The task
For this exercise, repeat exactly the lines below starting at the line holding "R102→N near target D44, D88, Y89 and D90." and ending at the line holding "6. As a variant", both included, with no extra lines and no pictures.
** Source information follows **
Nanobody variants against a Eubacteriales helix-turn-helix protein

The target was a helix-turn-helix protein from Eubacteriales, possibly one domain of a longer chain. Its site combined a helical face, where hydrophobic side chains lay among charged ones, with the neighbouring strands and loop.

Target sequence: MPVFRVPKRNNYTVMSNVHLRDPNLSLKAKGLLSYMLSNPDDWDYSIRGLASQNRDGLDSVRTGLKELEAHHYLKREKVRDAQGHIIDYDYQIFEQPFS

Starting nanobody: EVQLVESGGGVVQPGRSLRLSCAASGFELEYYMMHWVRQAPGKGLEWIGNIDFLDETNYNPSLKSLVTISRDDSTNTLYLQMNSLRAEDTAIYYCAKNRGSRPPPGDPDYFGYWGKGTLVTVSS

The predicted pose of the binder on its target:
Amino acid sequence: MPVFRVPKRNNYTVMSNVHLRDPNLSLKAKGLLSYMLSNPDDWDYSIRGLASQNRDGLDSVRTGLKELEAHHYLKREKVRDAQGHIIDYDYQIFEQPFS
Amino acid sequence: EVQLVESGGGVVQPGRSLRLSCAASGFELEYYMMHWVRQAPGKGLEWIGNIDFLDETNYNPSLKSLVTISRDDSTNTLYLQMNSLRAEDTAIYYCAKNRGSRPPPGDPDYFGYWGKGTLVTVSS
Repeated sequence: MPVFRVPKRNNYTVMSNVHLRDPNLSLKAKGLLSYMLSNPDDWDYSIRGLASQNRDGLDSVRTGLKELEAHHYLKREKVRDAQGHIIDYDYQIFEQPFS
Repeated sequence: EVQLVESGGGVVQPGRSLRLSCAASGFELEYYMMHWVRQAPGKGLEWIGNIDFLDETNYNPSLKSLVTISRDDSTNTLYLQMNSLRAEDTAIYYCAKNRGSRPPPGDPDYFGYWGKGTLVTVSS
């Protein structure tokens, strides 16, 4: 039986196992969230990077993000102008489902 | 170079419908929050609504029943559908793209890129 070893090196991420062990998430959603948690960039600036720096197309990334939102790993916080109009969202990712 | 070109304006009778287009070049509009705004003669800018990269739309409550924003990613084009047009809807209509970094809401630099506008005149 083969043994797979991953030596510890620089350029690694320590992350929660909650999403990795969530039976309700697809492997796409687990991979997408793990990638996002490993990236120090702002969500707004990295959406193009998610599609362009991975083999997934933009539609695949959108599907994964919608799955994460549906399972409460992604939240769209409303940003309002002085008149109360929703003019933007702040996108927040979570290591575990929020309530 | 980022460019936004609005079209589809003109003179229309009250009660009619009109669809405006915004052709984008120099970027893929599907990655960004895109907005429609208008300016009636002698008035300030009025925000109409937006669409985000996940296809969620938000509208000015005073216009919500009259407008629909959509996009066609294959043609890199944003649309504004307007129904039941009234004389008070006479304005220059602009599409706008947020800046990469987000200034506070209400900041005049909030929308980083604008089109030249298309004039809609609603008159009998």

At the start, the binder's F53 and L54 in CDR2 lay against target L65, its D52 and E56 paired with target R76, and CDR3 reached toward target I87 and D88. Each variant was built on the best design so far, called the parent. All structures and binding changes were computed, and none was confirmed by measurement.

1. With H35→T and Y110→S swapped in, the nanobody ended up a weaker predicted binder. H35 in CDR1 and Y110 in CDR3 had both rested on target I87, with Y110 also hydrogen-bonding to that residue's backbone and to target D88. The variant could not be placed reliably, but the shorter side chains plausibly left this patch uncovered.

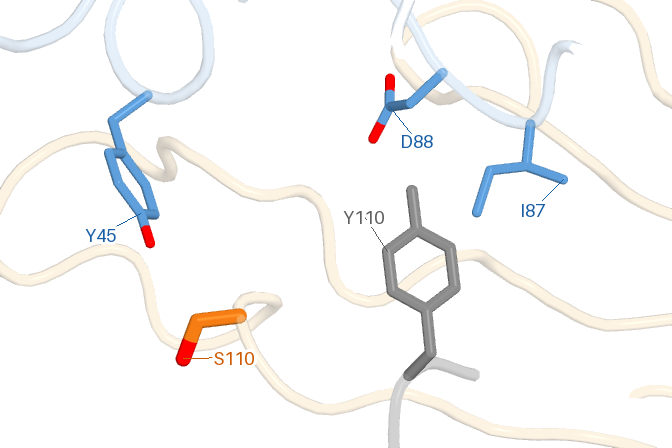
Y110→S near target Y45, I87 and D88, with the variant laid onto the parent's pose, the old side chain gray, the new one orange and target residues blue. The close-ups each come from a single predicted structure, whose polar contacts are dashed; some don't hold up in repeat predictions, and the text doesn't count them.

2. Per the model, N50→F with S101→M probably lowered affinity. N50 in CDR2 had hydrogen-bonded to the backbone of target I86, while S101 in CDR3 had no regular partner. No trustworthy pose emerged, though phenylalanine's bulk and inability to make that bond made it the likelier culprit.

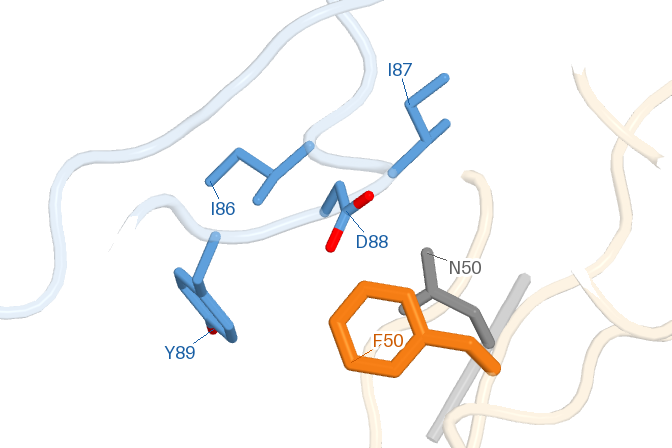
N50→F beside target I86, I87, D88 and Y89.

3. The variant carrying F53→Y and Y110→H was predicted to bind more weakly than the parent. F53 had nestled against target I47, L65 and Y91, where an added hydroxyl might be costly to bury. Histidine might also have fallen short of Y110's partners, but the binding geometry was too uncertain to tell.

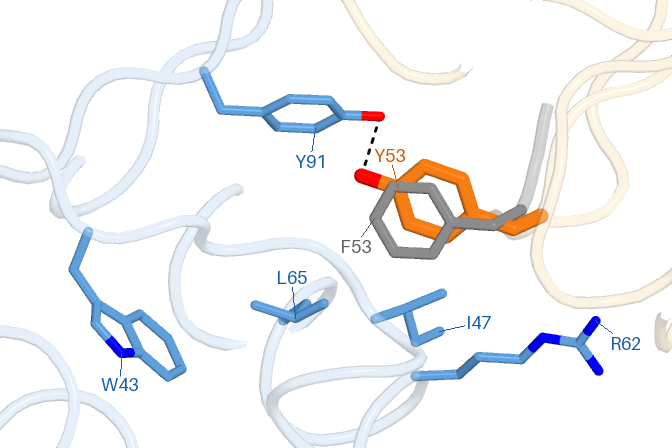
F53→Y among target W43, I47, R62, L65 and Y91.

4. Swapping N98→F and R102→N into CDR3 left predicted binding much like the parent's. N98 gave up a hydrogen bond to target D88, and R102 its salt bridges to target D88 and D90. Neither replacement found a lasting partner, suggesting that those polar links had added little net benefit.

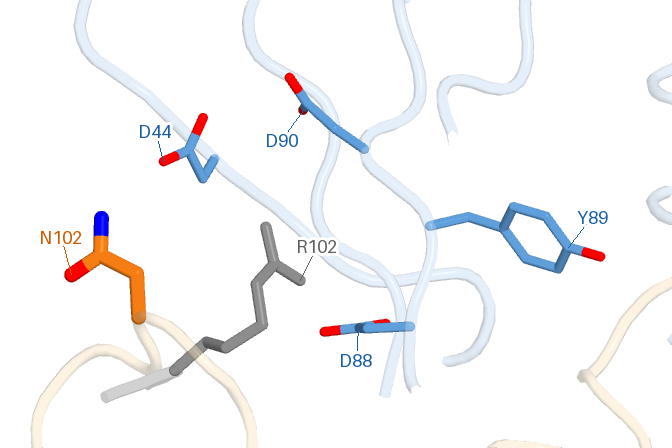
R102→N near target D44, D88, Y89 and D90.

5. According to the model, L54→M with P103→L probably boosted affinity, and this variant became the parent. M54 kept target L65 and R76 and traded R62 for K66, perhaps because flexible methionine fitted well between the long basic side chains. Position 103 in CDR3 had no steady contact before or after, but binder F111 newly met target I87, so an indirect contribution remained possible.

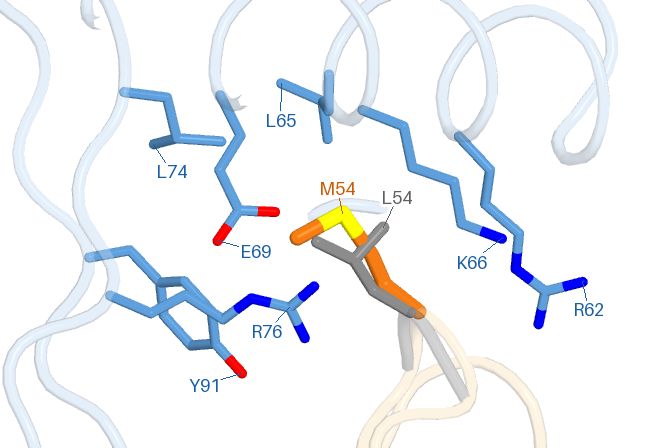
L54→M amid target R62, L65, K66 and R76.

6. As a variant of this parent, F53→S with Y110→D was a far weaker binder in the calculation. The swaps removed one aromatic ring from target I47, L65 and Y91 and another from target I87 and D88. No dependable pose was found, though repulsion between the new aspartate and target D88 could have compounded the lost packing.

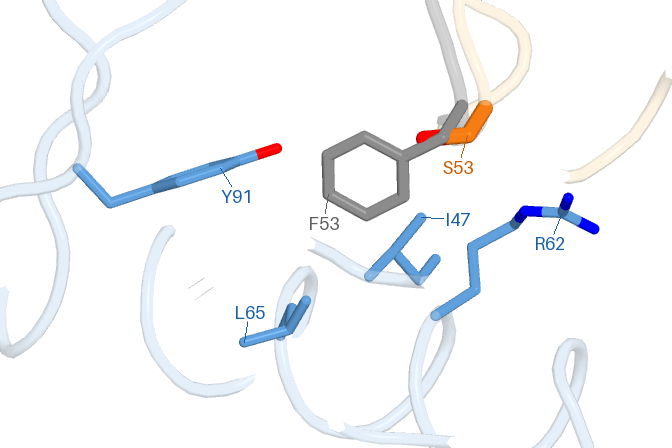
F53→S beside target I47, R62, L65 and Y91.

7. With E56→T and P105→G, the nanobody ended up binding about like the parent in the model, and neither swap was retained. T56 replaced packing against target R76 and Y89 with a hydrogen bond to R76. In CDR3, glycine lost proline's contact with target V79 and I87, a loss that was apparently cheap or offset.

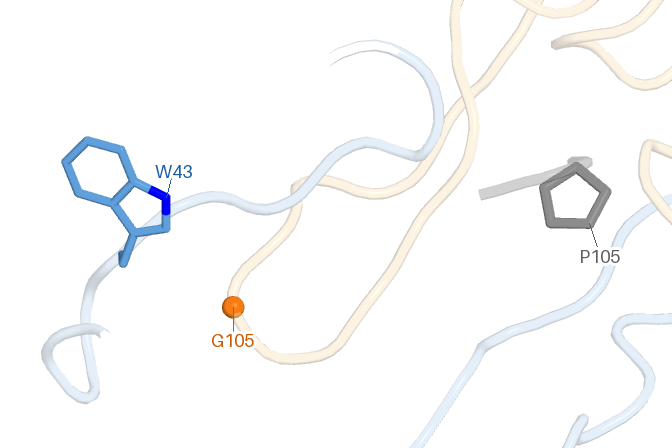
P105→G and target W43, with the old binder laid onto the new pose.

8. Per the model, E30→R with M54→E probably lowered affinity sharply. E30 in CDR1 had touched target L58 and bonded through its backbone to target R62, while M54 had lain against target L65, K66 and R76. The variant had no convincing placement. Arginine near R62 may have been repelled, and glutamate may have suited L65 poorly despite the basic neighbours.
** End of Source information **
Result below
R102→N near target D44, D88, Y89 and D90.

5. According to the model, L54→M with P103→L probably boosted affinity, and this variant became the parent. M54 kept target L65 and R76 and traded R62 for K66, perhaps because flexible methionine fitted well between the long basic side chains. Position 103 in CDR3 had no steady contact before or after, but binder F111 newly met target I87, so an indirect contribution remained possible.

L54→M amid target R62, L65, K66 and R76.

6. As a variant of this parent, F53→S with Y110→D was a far weaker binder in the calculation. The swaps removed one aromatic ring from target I47, L65 and Y91 and another from target I87 and D88. No dependable pose was found, though repulsion between the new aspartate and target D88 could have compounded the lost packing.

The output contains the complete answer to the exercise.